# [REQUIRED ACTION]
Set down exactly the lines of the records from the top to the line containing "Co-folded model of"; include both.

# [INPUT RECORDS]
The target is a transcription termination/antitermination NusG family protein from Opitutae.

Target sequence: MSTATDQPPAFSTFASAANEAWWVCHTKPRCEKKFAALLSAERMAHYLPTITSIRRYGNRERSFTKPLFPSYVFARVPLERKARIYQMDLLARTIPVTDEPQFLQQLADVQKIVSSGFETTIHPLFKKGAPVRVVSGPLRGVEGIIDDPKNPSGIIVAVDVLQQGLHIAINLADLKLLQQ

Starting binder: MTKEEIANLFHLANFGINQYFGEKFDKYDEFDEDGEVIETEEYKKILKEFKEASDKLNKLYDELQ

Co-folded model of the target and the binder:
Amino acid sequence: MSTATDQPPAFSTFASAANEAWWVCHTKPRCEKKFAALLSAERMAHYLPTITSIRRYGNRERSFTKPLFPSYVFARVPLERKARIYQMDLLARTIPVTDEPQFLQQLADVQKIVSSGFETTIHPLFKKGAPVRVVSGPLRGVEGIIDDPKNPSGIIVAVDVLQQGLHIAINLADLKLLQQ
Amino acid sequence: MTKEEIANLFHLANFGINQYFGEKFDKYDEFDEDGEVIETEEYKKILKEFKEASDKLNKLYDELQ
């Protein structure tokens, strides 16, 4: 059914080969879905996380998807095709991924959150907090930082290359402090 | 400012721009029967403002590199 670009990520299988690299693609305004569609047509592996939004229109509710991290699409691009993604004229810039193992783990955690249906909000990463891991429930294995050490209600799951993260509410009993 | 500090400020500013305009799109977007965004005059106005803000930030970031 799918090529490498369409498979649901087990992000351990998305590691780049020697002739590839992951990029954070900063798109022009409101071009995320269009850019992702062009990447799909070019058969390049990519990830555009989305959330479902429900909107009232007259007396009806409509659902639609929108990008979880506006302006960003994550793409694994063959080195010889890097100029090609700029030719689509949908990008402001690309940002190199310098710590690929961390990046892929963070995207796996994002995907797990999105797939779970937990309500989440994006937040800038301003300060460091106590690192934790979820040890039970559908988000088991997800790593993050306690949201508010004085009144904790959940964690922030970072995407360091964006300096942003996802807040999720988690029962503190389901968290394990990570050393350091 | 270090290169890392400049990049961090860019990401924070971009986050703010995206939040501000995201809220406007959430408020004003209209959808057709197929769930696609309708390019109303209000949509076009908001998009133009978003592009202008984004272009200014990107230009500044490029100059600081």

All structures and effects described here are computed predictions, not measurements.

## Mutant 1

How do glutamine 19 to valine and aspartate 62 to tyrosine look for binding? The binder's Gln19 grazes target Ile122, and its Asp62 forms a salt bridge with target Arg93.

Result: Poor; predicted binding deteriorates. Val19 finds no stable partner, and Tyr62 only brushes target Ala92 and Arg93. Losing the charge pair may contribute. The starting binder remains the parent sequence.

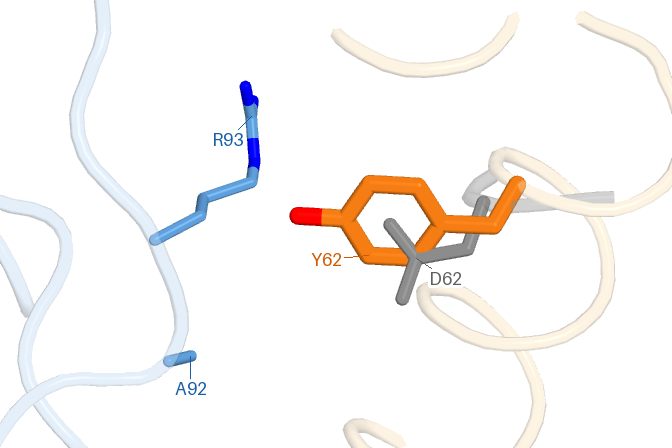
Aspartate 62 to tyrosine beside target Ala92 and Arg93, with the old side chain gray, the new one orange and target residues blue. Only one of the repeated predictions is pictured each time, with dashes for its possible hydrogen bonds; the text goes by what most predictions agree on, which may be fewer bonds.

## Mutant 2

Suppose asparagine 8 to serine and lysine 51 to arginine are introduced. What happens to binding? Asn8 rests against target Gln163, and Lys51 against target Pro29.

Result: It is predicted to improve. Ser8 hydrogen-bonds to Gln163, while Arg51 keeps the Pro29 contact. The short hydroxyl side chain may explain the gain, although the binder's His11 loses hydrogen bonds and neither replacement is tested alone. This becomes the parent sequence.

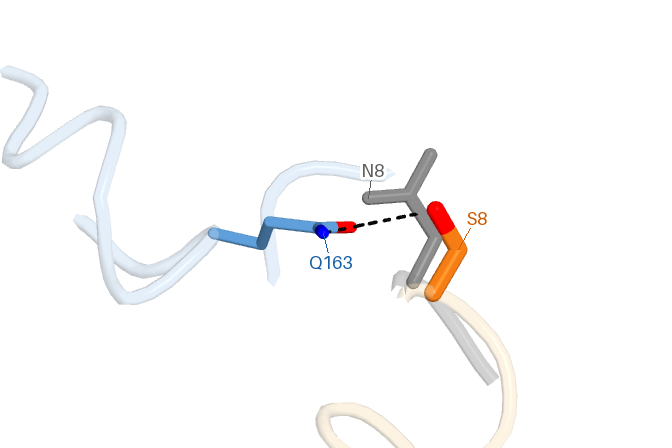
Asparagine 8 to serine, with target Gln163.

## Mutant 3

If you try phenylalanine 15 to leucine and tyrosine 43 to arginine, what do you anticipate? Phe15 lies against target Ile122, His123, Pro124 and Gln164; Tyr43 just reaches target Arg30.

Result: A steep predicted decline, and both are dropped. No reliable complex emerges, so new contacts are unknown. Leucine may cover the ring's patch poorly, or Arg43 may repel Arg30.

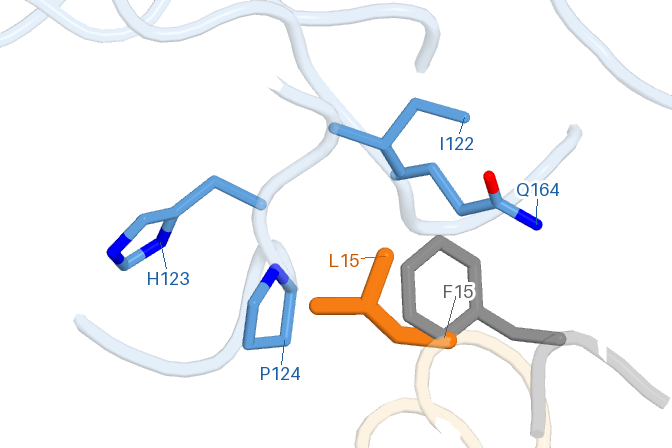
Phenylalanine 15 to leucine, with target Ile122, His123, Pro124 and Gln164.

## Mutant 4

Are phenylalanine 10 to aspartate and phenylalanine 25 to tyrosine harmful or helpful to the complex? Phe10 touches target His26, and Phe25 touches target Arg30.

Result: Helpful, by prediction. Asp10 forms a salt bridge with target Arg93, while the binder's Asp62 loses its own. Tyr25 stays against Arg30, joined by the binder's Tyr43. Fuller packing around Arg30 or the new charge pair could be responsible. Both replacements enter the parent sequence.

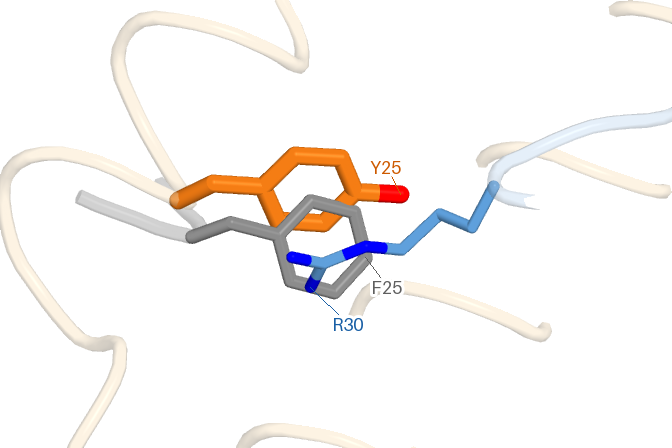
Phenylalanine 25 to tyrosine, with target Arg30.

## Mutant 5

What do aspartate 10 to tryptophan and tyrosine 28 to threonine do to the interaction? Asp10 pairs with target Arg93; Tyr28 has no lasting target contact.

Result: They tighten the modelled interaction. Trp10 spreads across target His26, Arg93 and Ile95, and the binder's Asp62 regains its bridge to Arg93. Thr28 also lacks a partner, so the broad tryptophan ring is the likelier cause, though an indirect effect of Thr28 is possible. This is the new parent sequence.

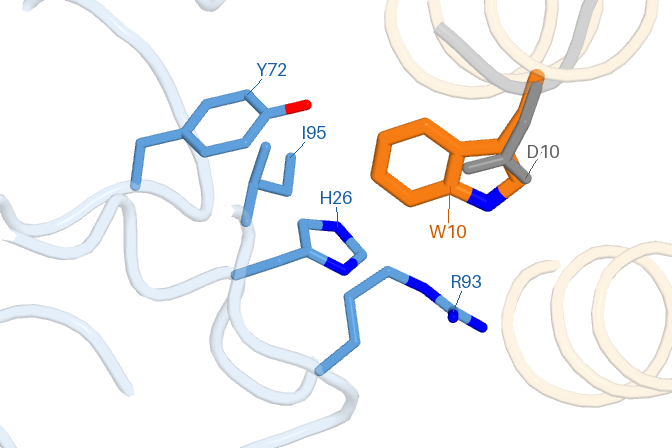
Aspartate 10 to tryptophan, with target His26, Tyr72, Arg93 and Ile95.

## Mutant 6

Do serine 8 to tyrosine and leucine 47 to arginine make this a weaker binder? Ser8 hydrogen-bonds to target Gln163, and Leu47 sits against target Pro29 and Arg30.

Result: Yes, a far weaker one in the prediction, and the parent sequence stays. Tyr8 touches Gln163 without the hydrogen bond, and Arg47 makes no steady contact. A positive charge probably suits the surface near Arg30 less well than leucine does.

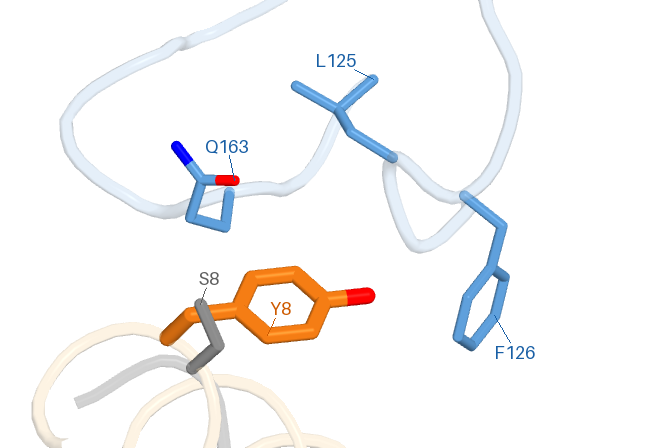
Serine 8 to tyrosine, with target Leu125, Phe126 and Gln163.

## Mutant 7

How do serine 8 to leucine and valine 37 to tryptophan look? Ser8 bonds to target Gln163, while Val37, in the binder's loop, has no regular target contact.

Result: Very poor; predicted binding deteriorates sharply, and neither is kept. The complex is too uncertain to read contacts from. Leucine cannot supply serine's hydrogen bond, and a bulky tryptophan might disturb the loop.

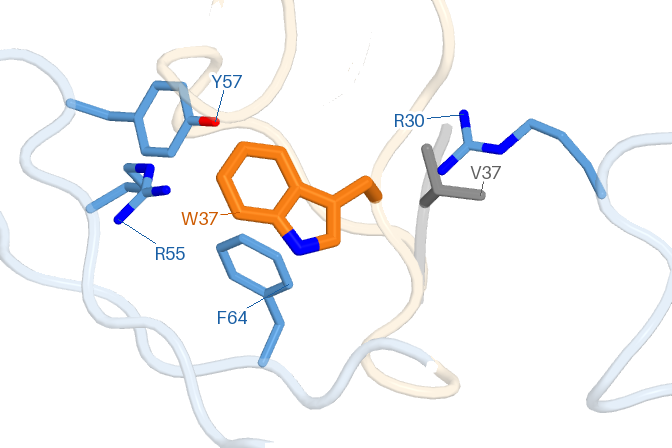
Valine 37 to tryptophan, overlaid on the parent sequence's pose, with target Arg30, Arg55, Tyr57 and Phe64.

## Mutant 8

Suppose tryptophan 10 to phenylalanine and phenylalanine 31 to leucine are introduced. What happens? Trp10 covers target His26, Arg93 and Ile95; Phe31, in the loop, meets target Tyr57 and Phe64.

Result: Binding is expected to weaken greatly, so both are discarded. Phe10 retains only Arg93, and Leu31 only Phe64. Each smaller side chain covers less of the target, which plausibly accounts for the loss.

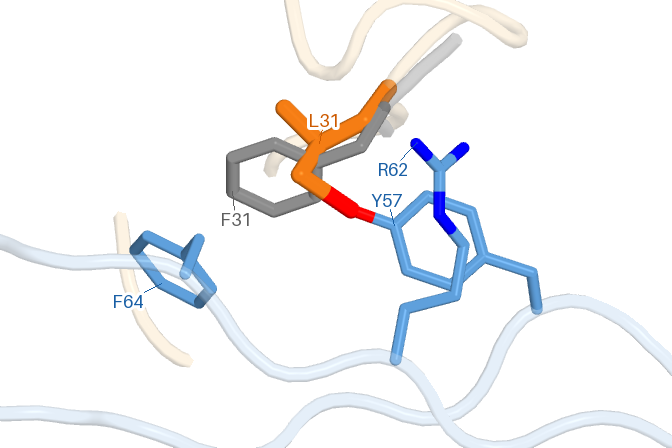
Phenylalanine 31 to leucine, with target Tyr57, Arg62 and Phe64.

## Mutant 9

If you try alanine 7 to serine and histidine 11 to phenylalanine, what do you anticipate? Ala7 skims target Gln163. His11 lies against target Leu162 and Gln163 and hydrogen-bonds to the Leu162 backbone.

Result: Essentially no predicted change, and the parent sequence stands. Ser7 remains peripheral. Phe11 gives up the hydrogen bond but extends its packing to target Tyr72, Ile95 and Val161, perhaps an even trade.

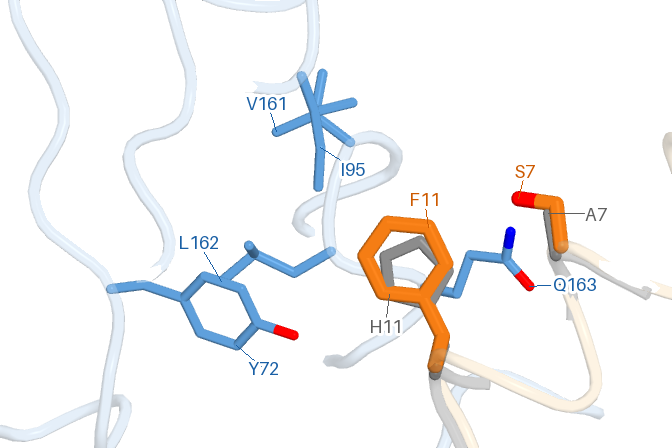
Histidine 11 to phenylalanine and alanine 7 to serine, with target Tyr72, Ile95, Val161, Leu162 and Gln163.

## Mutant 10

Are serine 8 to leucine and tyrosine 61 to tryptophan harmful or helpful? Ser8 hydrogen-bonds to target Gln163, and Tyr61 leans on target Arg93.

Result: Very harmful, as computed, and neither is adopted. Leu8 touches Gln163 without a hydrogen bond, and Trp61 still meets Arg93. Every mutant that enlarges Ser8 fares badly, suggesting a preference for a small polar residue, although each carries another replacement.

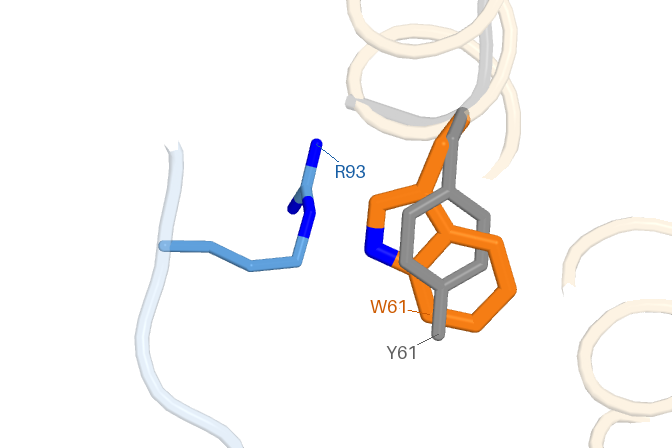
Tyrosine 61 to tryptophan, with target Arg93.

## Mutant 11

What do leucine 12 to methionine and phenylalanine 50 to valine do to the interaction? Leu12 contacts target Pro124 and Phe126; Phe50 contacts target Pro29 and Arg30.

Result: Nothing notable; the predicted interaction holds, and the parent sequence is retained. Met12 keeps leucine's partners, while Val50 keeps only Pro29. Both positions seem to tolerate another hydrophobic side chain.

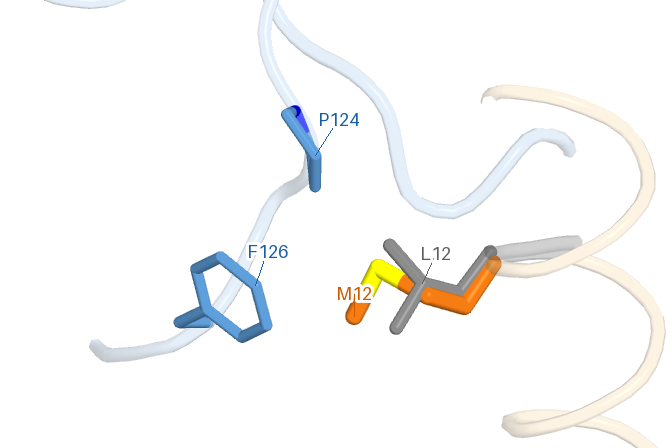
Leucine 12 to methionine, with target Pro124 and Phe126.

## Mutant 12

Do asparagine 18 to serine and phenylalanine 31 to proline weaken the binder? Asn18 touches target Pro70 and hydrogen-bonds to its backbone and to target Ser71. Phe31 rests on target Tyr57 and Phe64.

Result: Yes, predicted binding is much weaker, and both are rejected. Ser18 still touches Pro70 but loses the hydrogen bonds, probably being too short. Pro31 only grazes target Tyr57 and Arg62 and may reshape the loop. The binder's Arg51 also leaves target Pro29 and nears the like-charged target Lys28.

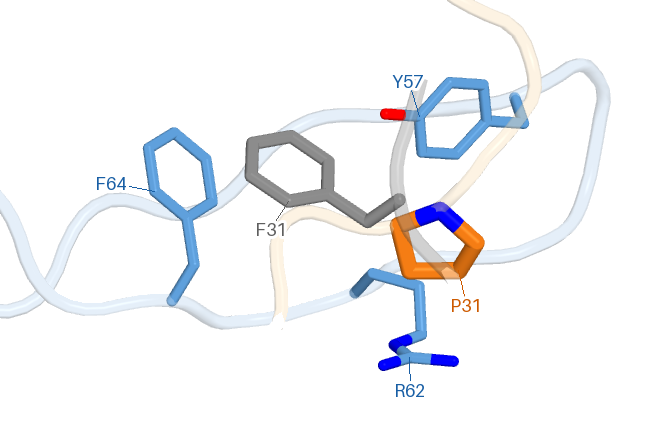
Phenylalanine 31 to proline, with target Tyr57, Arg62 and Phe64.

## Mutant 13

# [REPLY TO THE EXERCISE]
The target is a transcription termination/antitermination NusG family protein from Opitutae.

Target sequence: MSTATDQPPAFSTFASAANEAWWVCHTKPRCEKKFAALLSAERMAHYLPTITSIRRYGNRERSFTKPLFPSYVFARVPLERKARIYQMDLLARTIPVTDEPQFLQQLADVQKIVSSGFETTIHPLFKKGAPVRVVSGPLRGVEGIIDDPKNPSGIIVAVDVLQQGLHIAINLADLKLLQQ

Starting binder: MTKEEIANLFHLANFGINQYFGEKFDKYDEFDEDGEVIETEEYKKILKEFKEASDKLNKLYDELQ

Co-folded model of the target and the binder:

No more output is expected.